La notizia è di quelle pesanti, ma era nell’aria da tempo. La sezione disciplinare del Consiglio superiore della magistratura presieduta da David Ermini, ha infatti deciso la misura cautelare del trasferimento di sede, con cambio di funzione, per il procuratore capo di Castrovillari Eugenio Facciolla (foto)da qualche mese indagato dalla Procura di Salerno. Il provvedimento è di due giorni fa. L’ordinanza stabilisce che il magistrato sia trasferito al Tribunale di Potenza come giudice civile «per aver violato i doveri di imparzialità, correttezza e riserbo».

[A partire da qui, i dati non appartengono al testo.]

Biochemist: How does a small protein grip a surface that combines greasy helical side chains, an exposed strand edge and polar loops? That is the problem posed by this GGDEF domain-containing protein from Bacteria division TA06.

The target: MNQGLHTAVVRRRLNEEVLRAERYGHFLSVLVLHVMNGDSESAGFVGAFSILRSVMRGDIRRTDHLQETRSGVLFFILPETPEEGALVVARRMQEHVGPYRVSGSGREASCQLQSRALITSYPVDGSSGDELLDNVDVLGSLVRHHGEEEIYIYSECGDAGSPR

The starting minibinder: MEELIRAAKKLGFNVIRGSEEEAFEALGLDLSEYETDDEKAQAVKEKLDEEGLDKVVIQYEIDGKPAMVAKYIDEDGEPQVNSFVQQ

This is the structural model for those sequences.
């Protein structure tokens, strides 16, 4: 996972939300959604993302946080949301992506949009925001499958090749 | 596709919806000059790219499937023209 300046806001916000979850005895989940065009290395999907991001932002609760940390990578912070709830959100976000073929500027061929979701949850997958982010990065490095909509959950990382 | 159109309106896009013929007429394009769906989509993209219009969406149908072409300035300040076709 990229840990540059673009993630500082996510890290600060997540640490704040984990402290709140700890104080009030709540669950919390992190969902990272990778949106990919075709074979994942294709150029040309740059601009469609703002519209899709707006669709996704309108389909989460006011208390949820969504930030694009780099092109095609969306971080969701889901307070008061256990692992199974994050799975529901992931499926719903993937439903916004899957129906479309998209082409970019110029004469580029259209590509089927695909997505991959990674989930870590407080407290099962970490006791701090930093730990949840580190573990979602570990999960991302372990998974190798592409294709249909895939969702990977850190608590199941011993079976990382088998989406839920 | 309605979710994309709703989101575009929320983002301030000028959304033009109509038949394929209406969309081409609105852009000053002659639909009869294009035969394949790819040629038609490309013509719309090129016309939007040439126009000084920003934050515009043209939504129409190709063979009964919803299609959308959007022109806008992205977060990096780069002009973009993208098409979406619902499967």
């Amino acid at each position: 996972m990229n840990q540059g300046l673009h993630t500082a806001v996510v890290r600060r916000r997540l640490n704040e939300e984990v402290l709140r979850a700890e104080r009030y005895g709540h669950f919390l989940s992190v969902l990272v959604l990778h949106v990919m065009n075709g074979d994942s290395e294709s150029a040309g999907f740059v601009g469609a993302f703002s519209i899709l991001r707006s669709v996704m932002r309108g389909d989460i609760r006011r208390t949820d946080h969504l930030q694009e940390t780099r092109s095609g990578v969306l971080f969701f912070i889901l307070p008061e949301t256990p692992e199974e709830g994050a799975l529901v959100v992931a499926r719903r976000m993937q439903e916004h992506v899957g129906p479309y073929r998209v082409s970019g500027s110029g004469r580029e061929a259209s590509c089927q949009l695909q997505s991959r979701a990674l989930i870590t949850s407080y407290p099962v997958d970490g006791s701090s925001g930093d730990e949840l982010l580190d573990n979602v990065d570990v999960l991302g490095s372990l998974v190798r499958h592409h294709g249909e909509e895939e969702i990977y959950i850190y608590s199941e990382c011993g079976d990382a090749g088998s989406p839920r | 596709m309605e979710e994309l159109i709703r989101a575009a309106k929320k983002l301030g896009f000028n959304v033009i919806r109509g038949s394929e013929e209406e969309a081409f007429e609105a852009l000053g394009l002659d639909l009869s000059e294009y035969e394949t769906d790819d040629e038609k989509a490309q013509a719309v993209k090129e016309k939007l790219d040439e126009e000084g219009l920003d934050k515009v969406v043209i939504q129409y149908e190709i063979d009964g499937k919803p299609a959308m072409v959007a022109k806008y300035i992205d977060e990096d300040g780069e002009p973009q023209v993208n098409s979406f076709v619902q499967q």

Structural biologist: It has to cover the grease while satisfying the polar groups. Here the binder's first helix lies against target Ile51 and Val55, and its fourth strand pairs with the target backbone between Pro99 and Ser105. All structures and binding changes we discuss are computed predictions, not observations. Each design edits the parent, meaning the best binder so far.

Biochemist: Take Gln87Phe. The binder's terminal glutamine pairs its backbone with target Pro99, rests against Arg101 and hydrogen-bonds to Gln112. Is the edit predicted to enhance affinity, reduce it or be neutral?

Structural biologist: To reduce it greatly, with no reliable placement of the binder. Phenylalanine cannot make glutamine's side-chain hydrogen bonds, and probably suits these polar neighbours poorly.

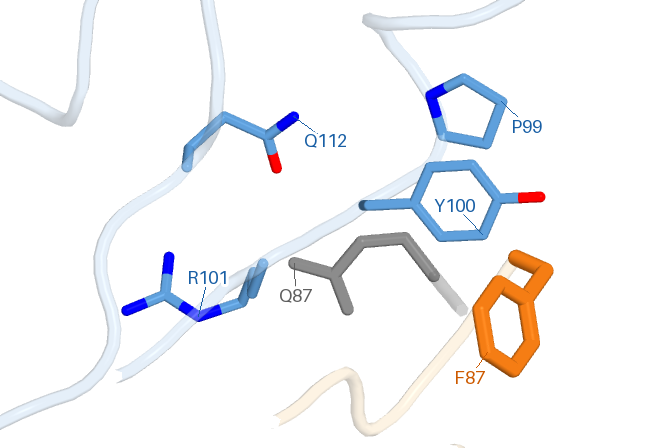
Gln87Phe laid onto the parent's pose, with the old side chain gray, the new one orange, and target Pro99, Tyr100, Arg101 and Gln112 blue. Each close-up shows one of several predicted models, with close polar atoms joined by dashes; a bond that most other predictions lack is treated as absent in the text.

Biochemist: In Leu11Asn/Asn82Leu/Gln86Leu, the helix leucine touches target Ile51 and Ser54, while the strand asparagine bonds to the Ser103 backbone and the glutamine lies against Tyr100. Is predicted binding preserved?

Una delle accuse “disciplinari” al procuratore Facciolla era quella d’aver fornito dati “sensibili” a una persona non legittimata a detenerli, fatto che sarebbe emerso nel corso delle indagini che lo vedono coinvolto. Il procedimento disciplinare s’incrocia infatti con l’inchiesta della Procura di Salerno, che ha chiesto il rinvio a giudizio per Facciolla. L’udienza preliminare nei confronti del procuratore di Castrovillari a Salerno è fissata proprio per stamane.

 

Palazzo dei Marescialli in Piazza Indipendenza a Roma, sede del Consiglio superiore della magistratura 

 

L’inchiesta giudiziaria riguarda il rapporto con “Stm”, una società con sede a Pietrafitta di cui è amministratrice Marisa Aquino, ma gestita di fatto dal consorte della donna, il poliziotto cosentino Vito Tignanelli, e la gestione dell’inchiesta su “Calabria Verde” in relazione ad alcune interferenze con la maxinchiesta antimafia “Stige” condotta dalla Direzione distrettuale antimafia di Catanzaro diretta dal procuratore Nicola Gratteri. La misura cautelare del trasferimento del procuratore Facciolla era stata richiesta dal ministro della Giustizia Alfonso Bonafede. E alla richiesta del ministro s’era associata la Procura generale della Corte di Cassazione.

 

L’avvocato difensore del procuratore, Antonio Zecca, ha precisato che «al momento è tutto sospeso, perché ci saranno le impugnazioni consequenziali». Zecca, che non ha difeso Facciolla davanti al Csm, dice che «non sono direttamente interessato alla vicenda disciplinare, perché rappresento il dottore Facciolla solo in sede penale, ma posso dire che è giunta l’ora che i cittadini possano esercitare un controllo non solo sull’esercizio della giurisdizione, visto che le sentenze sono emesse in nome del popolo italiano, ma anche sui procedimenti disciplinari che determinano singolari spostamenti di magistrati, proprio alla luce degli ultimi accadimenti che hanno innescato sicuro allarme sociale».